• Extracted records:
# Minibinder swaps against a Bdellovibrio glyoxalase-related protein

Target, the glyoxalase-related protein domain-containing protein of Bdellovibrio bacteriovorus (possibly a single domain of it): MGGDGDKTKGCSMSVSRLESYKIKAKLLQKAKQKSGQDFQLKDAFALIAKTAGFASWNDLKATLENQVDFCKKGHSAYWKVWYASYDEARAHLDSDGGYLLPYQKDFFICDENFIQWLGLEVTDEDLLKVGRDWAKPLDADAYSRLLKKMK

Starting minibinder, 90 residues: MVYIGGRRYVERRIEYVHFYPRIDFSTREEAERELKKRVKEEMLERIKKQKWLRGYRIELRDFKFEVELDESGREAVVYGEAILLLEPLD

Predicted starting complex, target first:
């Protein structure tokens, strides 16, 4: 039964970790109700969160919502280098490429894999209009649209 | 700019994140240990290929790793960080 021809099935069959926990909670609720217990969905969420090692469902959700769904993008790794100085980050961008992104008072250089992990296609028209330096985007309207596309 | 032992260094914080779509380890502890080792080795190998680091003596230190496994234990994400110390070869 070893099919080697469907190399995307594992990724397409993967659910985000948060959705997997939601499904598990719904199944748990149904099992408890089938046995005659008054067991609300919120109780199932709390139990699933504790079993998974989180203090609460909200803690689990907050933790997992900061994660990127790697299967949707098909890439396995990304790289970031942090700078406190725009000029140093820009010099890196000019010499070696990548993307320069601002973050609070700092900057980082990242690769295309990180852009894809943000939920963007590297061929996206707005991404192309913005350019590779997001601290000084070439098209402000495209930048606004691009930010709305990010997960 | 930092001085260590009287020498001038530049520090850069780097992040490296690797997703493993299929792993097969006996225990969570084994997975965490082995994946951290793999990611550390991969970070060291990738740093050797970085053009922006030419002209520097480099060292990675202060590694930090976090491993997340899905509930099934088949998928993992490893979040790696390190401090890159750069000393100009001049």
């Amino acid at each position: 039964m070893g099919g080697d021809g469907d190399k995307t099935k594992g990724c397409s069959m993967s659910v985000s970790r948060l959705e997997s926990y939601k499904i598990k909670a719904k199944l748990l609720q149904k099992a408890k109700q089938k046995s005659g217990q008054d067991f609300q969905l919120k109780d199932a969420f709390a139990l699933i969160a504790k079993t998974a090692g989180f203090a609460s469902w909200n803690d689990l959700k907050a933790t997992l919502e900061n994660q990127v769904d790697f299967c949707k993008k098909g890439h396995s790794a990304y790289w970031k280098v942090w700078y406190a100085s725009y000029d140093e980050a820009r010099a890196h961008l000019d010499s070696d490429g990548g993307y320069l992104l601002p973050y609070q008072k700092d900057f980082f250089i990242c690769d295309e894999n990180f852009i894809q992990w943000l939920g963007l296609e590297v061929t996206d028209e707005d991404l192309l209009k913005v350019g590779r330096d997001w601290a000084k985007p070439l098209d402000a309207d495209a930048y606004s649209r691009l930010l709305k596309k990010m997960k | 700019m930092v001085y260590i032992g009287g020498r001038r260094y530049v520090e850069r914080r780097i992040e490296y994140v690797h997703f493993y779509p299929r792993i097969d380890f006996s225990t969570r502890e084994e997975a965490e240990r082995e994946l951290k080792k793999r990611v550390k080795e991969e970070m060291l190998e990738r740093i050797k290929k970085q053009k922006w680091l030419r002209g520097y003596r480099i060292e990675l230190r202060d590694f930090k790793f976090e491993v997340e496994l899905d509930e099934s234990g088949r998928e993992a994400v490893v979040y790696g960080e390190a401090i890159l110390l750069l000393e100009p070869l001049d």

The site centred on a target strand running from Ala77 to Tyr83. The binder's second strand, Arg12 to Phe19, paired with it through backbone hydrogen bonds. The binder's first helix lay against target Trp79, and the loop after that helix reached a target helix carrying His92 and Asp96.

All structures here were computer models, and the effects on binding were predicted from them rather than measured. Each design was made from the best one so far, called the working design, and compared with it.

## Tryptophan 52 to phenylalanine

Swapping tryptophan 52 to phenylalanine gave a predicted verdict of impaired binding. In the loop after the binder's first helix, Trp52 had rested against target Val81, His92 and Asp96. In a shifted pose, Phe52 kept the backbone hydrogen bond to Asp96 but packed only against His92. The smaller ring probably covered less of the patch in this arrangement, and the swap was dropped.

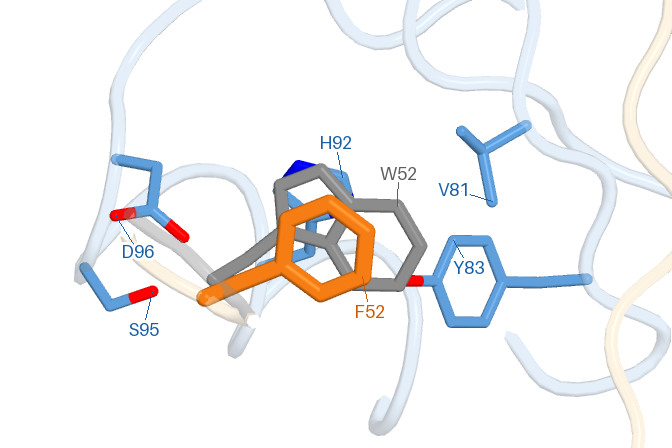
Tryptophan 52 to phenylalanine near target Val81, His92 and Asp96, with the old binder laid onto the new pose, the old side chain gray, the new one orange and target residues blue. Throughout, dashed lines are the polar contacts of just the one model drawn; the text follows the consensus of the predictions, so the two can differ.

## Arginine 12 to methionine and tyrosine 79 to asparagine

• Task description: Where a line contains the word "helix", copy that line from the listing above.

• Worked solution:
The site centred on a target strand running from Ala77 to Tyr83. The binder's second strand, Arg12 to Phe19, paired with it through backbone hydrogen bonds. The binder's first helix lay against target Trp79, and the loop after that helix reached a target helix carrying His92 and Asp96.
Swapping tryptophan 52 to phenylalanine gave a predicted verdict of impaired binding. In the loop after the binder's first helix, Trp52 had rested against target Val81, His92 and Asp96. In a shifted pose, Phe52 kept the backbone hydrogen bond to Asp96 but packed only against His92. The smaller ring probably covered less of the patch in this arrangement, and the swap was dropped.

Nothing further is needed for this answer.